Cation-π interaction in Mg(OH)2@GO-coated activated carbon fiber cloth for rapid removal and recovery of divalent metal cations by flow-through adsorption

Abstract

Sorption is considered a promising approach for removing various divalent metal cations, yet the complicated recovery and regeneration strategy restricts the application of powder-like adsorbents. Herein, we report an innovative Mg(OH)2@GO adsorbents loaded on activated carbon fiber cloth (ACFC) using an electrophoretic deposition process (EDP) of Mg(OH)2 and graphene oxide (GO) suspensions to achieve rapid removal of Cd2+, Pb2+, Ni2+, and Cu2+ via flow-through adsorption over an ultra-short period time.
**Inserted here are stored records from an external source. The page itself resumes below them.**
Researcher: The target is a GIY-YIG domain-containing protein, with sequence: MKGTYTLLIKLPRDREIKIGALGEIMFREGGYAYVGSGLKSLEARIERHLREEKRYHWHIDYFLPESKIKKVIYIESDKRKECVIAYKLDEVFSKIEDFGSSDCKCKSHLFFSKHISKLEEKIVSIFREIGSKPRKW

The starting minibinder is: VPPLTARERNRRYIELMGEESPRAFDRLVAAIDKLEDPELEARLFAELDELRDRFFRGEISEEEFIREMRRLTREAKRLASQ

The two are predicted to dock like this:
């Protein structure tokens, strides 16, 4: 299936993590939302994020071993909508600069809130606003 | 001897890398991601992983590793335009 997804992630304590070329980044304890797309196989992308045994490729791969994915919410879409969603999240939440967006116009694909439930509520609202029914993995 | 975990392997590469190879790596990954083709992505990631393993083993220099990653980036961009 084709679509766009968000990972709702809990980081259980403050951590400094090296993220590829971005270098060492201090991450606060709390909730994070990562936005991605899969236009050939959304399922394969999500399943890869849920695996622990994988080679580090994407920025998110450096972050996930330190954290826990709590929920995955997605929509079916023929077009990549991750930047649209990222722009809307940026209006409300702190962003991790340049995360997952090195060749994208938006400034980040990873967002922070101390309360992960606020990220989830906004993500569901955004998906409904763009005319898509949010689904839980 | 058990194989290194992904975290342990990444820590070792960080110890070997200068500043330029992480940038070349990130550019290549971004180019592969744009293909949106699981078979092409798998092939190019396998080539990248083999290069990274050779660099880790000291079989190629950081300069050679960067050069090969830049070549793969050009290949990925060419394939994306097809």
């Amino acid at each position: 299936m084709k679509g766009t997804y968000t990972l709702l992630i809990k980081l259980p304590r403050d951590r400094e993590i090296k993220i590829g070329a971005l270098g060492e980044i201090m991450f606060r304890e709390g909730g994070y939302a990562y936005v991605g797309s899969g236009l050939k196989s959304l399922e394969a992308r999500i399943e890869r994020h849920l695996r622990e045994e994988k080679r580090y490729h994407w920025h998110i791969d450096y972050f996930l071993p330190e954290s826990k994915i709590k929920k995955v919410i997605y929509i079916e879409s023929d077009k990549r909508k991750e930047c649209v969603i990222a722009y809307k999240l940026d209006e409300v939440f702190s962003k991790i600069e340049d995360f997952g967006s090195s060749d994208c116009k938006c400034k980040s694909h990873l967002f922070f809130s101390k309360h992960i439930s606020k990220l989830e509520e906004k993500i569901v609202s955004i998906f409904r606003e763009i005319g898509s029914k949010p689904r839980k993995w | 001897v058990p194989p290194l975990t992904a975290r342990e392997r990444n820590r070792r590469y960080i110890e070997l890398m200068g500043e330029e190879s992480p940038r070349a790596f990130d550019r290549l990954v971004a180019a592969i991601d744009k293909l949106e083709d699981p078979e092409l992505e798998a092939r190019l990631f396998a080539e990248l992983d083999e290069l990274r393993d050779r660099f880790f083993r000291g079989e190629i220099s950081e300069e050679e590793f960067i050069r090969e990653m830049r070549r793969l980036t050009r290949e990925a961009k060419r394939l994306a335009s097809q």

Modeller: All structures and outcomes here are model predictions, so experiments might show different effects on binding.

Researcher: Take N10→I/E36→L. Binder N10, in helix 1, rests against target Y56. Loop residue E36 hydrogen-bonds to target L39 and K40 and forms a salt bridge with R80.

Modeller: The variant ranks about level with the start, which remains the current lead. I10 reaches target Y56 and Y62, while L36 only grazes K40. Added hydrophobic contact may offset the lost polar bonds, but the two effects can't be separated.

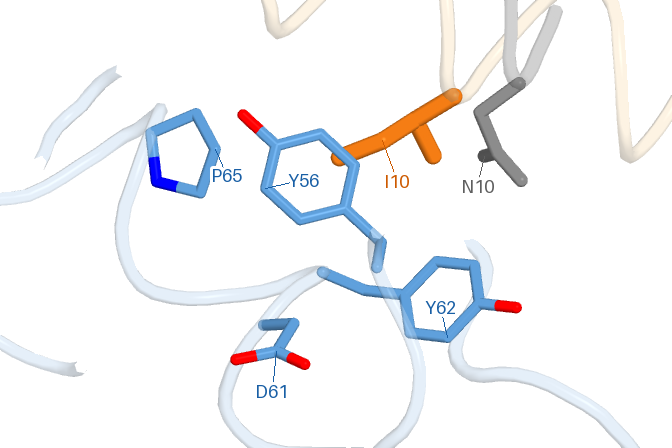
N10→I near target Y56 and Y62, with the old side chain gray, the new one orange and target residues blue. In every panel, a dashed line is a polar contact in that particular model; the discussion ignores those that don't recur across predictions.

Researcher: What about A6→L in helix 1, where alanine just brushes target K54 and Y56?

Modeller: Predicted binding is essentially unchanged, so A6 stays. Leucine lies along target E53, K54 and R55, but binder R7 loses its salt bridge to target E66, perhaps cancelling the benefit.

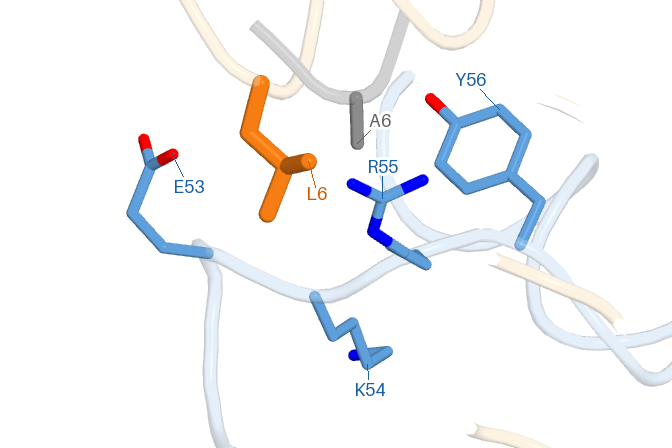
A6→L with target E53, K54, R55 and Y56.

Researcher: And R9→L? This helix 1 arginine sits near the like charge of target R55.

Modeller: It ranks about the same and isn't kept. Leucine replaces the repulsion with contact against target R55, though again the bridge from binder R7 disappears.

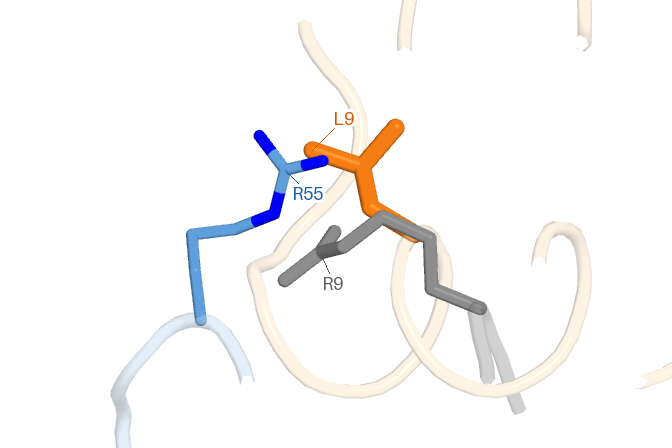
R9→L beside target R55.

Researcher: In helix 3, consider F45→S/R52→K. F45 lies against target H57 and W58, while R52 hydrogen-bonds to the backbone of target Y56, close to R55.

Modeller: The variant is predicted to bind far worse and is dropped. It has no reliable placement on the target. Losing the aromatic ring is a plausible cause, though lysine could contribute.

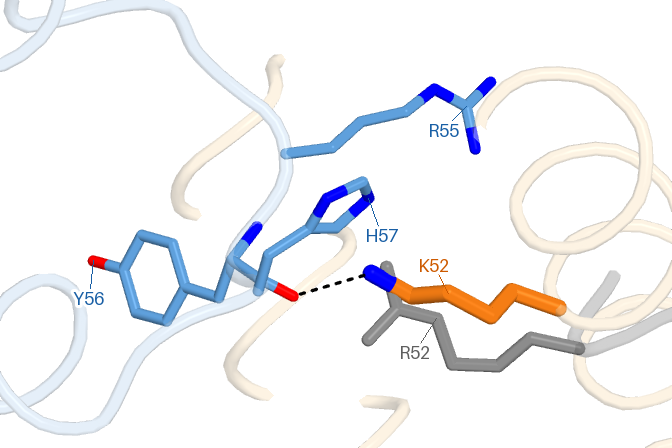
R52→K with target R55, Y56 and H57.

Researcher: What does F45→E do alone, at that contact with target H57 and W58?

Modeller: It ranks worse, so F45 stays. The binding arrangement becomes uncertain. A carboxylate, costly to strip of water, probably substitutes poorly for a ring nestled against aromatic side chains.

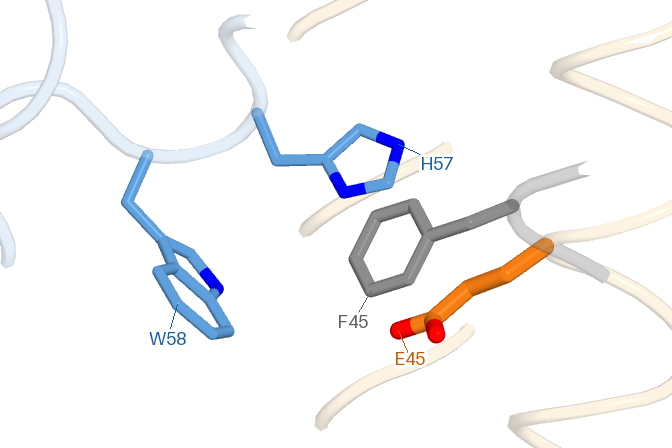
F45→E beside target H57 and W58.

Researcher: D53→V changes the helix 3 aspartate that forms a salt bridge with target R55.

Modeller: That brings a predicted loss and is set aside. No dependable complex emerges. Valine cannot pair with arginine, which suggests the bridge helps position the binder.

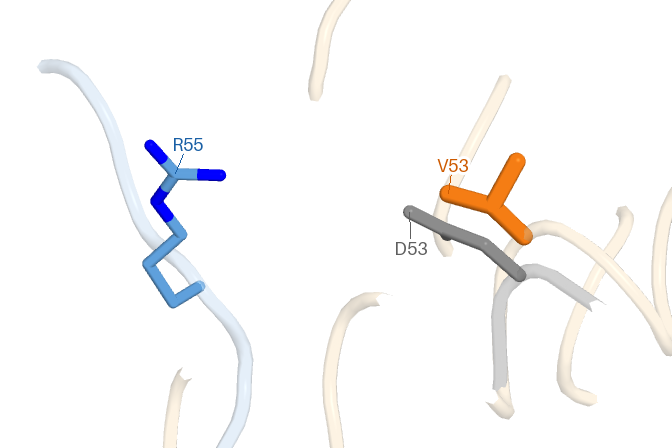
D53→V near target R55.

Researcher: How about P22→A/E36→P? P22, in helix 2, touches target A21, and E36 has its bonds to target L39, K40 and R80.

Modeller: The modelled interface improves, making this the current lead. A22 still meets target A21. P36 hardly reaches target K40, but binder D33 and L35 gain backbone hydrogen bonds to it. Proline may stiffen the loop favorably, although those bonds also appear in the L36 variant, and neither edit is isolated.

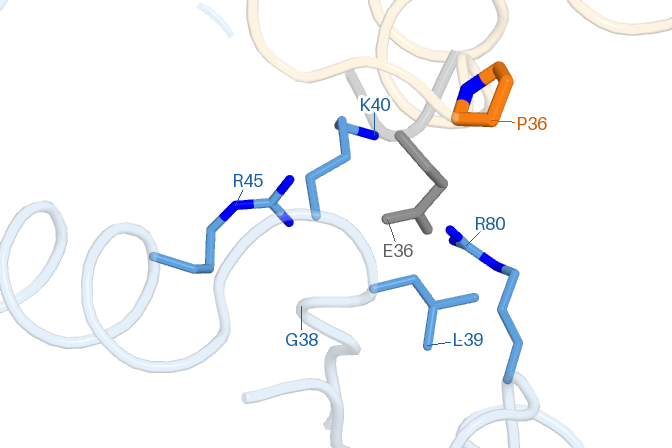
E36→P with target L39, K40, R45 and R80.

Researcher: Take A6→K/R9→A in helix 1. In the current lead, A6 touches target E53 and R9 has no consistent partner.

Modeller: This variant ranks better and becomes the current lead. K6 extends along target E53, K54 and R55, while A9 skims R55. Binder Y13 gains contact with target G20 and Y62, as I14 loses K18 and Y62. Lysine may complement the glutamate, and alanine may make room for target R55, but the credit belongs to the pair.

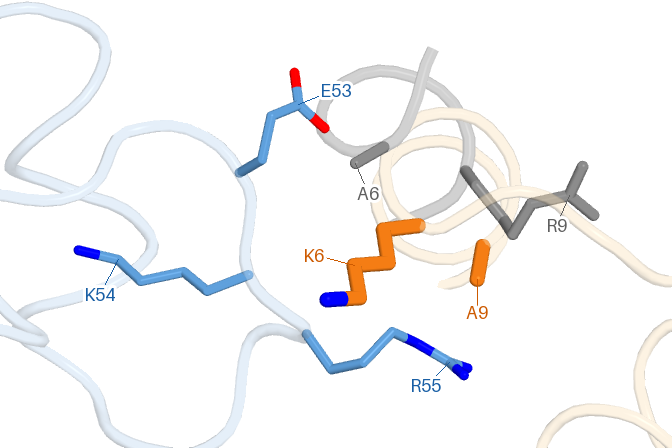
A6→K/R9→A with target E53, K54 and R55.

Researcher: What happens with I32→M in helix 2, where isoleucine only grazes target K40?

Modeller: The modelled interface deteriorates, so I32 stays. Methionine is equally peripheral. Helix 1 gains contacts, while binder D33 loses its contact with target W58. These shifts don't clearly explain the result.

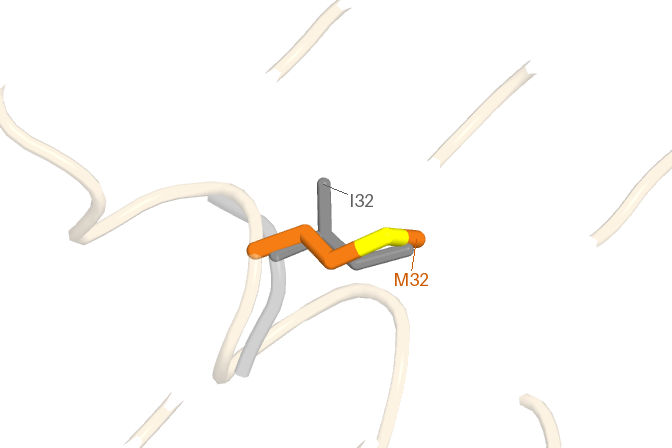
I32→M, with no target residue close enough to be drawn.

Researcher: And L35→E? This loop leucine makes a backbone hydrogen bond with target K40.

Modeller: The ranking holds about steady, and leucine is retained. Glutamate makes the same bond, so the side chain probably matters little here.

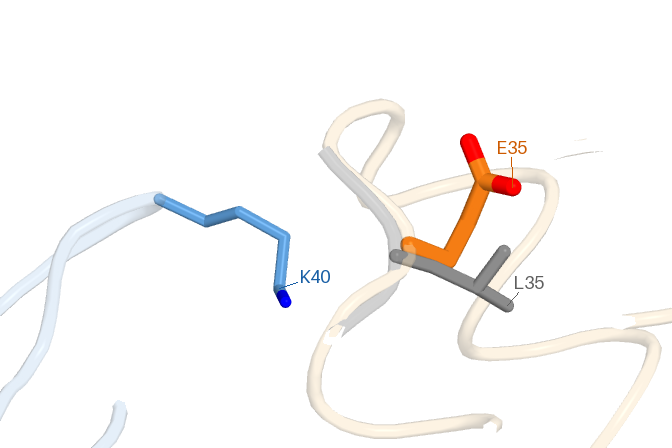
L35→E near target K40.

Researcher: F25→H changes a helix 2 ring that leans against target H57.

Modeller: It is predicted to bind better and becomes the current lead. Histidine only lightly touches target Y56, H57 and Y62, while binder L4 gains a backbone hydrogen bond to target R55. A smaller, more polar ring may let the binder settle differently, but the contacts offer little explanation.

FESEM and HRTEM results revealed a cross-linked structure on the ACFC surface derived from the cation-π interaction between Mg2+ and GO under EDP. Importantly, by virtue of oxygen-containing functional groups and π electron region, Mg(OH)2@GO exhibited high adsorption capacities for Pb2+, Cu2+, Cd2+, and Ni2+, which could reach 647.2, 439.5, 297.3, and 219.1 mg g−1 at 293 K, respectively. Furthermore, Mg(OH)2@GO-ACFC possessed a rapid regeneration capability with EDTA by a flow-through system for divalent metal cations desorption and exhibited excellent repeatability in 5-cycle tests. Overall, we propose the novel flow-through system that facilitates the rapid adsorption and recovery of divalent metal cations for wastewater treatment.